Des Prophètes « du labeur » (10)
D’autres exemples de prophètes cités dans le Coran illustrent leurs moments de faiblesse dans leurs parcours respectifs. On pourrait parler d’un Noé, désespérant de la surdité de son peuple à son message ; celui d’un Jonas refusant d’obéir à l’ordre divin qui lui fait peur ; celui d’un David commettant une erreur de jugement ; celui d’un Salomon aux emportements plus ou moins menaçants. Si leur infaillibilité / impeccabilité réside dans le fait de transmettre la parole divine, ils montrent aussi, de par leurs vies, qu’ils furent prophètes « du labeur », à creuser le sillon de leurs blessures et ce, dans une alliance avec leur foi en Allah inébranlable. Une étreinte d’in-vulnérabilité qui a le visage d’une déchirante sérénité. Allah Alim.

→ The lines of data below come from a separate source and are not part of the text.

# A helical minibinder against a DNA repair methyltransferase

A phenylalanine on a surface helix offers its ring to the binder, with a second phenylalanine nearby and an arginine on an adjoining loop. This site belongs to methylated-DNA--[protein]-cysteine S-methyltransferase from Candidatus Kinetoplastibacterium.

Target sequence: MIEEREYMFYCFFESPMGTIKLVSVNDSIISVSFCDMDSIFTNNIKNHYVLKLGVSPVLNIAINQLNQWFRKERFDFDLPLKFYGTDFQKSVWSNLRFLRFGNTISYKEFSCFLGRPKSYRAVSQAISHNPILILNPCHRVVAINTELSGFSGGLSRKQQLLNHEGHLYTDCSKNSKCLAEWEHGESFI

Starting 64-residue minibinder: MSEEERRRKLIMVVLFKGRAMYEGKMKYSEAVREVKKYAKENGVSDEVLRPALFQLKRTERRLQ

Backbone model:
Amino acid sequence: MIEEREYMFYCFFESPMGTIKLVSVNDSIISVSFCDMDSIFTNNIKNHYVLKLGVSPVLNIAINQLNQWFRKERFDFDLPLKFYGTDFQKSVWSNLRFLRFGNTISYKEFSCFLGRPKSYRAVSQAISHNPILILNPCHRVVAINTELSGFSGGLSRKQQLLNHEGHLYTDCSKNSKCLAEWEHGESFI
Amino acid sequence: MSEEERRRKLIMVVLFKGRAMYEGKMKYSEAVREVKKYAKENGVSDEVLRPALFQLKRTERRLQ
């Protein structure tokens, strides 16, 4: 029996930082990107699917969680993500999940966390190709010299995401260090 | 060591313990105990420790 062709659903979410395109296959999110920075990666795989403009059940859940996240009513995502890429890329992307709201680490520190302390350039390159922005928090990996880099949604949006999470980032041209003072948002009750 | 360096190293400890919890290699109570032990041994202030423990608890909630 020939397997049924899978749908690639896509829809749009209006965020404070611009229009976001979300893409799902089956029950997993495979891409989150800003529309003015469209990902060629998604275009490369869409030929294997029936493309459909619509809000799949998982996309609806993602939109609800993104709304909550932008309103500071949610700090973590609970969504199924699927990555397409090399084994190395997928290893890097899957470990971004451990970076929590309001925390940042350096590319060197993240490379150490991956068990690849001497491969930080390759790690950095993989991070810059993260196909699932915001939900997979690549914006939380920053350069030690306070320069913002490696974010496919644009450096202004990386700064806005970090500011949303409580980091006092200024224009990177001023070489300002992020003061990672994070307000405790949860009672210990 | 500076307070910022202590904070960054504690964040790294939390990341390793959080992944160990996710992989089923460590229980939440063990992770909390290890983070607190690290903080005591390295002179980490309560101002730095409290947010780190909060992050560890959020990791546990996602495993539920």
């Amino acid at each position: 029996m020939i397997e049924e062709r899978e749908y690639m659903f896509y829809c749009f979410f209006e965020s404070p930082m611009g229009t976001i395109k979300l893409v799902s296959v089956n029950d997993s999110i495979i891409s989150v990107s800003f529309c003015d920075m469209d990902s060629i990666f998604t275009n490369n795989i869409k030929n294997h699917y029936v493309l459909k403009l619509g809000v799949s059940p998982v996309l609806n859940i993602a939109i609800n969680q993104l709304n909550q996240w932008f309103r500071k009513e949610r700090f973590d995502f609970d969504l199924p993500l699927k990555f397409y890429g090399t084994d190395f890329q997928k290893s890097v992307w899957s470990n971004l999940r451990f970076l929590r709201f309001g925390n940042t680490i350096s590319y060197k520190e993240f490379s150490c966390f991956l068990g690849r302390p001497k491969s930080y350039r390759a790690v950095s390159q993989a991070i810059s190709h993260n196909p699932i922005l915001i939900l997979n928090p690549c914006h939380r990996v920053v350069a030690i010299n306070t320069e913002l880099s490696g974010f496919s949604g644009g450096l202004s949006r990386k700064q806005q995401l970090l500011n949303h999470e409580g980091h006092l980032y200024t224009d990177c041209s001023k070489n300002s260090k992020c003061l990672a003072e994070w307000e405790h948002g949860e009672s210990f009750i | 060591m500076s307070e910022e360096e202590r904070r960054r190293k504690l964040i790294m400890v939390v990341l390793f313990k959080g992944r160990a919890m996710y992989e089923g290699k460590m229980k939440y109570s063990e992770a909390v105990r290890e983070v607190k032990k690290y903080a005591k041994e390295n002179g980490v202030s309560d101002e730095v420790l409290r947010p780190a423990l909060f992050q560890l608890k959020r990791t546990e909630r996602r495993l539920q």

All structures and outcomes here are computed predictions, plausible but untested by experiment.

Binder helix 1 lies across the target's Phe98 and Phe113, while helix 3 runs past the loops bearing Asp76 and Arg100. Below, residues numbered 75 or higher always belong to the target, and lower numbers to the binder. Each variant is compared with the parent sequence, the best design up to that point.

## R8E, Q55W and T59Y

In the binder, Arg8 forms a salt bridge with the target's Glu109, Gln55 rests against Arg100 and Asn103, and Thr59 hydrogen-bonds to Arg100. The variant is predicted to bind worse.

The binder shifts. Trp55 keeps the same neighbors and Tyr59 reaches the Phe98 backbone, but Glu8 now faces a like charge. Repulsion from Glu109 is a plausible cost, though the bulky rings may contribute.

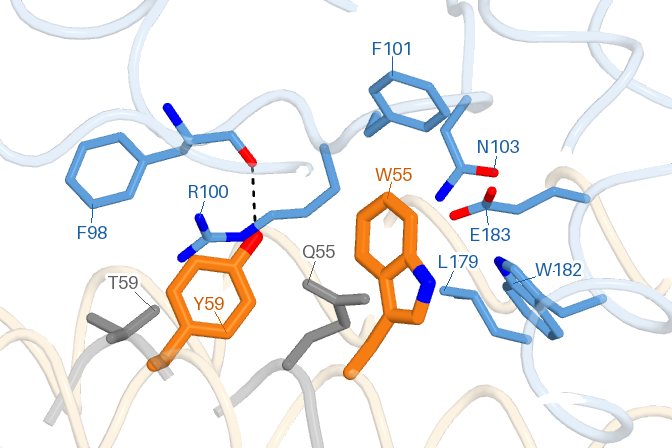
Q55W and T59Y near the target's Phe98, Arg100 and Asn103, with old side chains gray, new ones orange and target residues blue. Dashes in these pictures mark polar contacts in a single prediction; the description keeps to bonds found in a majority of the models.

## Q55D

1 – Dictionnaire du Coran, sous la direction de Mohammad Ali Amir-Moezzi. Ed. R. Laffont, 2007.
2 – Une approche du Coran par la grammaire et le lexique. Ed. Albouraq, 2002.
3 – Initiation au soufisme. Eric Geoffroy. Ed. Fayard, 2003.
4 – O.C.D.E. définition
5 – Les yeux de chair et les yeux de feu. La science et la gnose. Berg international editeurs, cahiers de l’université st Jean de Jérusalem n°5, 1979.
6 – Sagesse des sens. C. Chalier. Ed. Albin Michel, 1995.
7 – The first Muslim, the story of Muhammad. Lesley Hazelton. Riverhead books, New-York, 2013.
8 – Le Coran, texte; traduction française et commentaire. Le cheikh Si Hamza Boubaker.
Tome 1, fayard 1979.
9 – L’amour scientifié. Les mécanismes de l’amour. Michel Odent. Ed. Jouvence, 1999.
10 – Métaphysique de l’imagination. C. Fleury; Ed. d’écarts, 2000.